Abstract
Eagle Ford Shale (EFS) wells are comprised of a combination of challenges that can quickly limit production potential. This paper will review a case history of a well where conventional lift methods were crippled by these challenges, so an electrical submersible pump (ESP) was tested after previous installations were uneconomical.
Utilizing artificial sumps in gassy wells has proven valuable in larger casing sizes, but this well included an additional set of unique challenges. The challenges for the ESP system for this specific test included: (i) deviated wellbore; (ii) scale and corrosion issues; (iii) tight casing; (iv) high gas-to-liquid ratio; (v) gas slugging. To overcome these challenges, a slimline ESP system was installed inside an artificial sump to separate gas and operate smoothly during gas slug events. The system was equipped with a recirculation system to maintain cooling for the motor and a capillary line for continuous chemical treatment.
This paper presents comparisons between different forms of artificial lift producing separately in the same well, as well as different forms operating concurrently in offset wells.

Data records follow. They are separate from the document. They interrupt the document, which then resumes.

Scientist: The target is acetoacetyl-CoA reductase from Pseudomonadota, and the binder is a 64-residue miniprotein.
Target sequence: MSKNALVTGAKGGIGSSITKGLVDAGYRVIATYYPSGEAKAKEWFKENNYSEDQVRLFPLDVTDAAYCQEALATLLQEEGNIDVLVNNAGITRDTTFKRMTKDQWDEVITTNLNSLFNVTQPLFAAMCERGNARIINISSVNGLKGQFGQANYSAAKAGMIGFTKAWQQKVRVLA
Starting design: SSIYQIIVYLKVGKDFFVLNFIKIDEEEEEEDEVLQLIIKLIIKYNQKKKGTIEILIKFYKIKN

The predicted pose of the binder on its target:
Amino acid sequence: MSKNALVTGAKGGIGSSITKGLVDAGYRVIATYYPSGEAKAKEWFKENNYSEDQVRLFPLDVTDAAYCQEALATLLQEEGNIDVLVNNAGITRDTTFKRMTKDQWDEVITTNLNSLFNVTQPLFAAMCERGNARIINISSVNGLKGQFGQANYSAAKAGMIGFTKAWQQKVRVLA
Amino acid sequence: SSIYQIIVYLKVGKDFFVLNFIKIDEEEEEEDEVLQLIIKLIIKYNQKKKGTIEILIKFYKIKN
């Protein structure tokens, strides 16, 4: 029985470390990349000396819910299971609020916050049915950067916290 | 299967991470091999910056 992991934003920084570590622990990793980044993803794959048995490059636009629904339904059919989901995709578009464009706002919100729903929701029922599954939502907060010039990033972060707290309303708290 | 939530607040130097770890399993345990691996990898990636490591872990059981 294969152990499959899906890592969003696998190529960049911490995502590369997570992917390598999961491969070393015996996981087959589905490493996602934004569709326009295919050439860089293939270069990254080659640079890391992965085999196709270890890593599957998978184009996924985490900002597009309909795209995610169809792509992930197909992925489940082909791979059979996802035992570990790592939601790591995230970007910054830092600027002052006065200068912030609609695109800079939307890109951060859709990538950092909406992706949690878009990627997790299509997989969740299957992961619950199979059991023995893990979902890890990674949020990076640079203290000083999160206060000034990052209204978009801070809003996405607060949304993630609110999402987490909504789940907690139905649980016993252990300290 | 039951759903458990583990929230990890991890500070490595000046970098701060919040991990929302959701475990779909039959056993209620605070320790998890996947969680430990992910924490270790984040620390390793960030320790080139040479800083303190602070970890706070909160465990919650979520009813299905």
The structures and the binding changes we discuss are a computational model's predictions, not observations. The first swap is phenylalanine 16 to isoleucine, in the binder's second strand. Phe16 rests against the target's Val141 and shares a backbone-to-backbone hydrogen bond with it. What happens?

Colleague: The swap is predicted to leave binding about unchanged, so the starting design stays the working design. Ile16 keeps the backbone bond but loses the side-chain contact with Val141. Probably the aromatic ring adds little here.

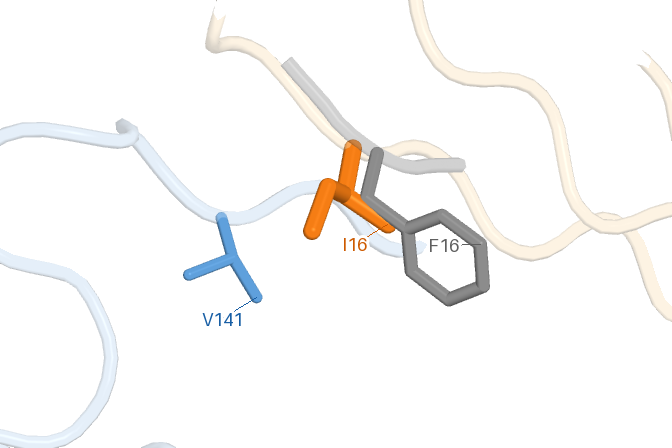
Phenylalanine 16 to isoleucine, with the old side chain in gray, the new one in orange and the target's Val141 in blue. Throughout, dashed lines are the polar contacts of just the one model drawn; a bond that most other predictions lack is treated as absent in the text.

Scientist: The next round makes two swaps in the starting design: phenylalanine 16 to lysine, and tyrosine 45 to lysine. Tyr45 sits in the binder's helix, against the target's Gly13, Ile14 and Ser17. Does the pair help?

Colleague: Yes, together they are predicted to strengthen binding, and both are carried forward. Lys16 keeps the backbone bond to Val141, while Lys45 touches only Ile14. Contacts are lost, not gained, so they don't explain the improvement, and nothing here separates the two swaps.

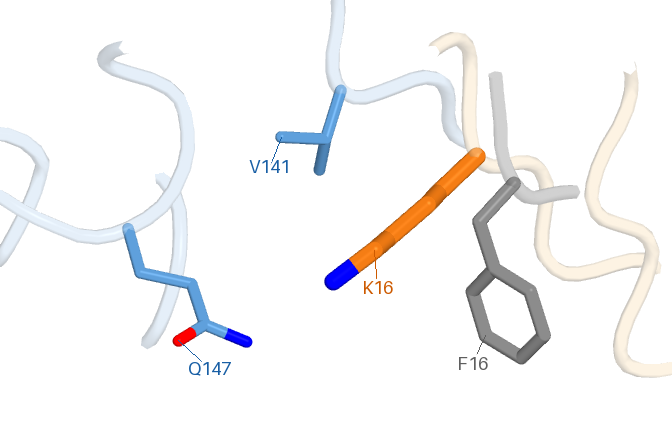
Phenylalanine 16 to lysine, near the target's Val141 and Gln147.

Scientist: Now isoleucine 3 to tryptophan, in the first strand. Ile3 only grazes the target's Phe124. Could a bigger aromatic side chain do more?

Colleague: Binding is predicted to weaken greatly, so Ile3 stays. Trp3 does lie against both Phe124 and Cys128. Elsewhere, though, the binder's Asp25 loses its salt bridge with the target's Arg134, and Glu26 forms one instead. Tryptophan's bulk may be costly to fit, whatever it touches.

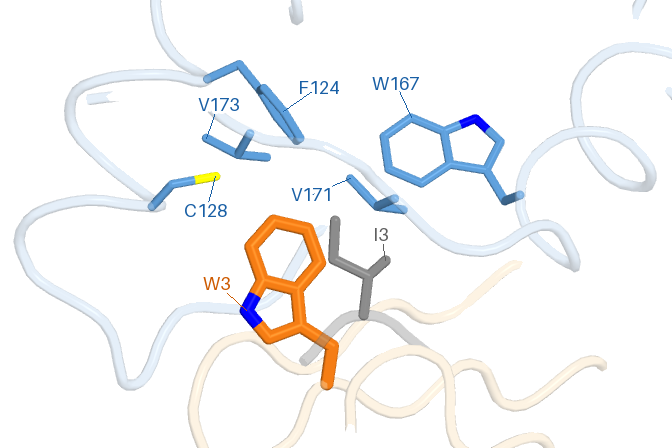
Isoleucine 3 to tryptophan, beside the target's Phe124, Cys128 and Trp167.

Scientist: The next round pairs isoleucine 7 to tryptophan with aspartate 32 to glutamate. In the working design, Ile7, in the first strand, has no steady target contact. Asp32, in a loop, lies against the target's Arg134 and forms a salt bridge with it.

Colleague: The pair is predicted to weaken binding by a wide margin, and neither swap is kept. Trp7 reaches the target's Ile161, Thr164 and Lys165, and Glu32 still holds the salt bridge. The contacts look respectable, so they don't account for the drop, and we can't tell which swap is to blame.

Uncommon design and operation methods are presented with production results. The test concluded that a comprehensive design for downhole ESP equipment, including a chemical treatment plan, can increase production in an EFS well. Results included an improved drawdown rate, improved production, and no evidence of scale buildup. Additional benefits would include significantly increased time between well work overs and reduced number of system failures due to corrosion, resulting in a substantial reduction in non-productive time.
The positive results of the test demonstrate how to achieve the beneficial economic impacts of a properly designed ESP system in the Eagle Ford Shale as compared to traditional artificial lift designs.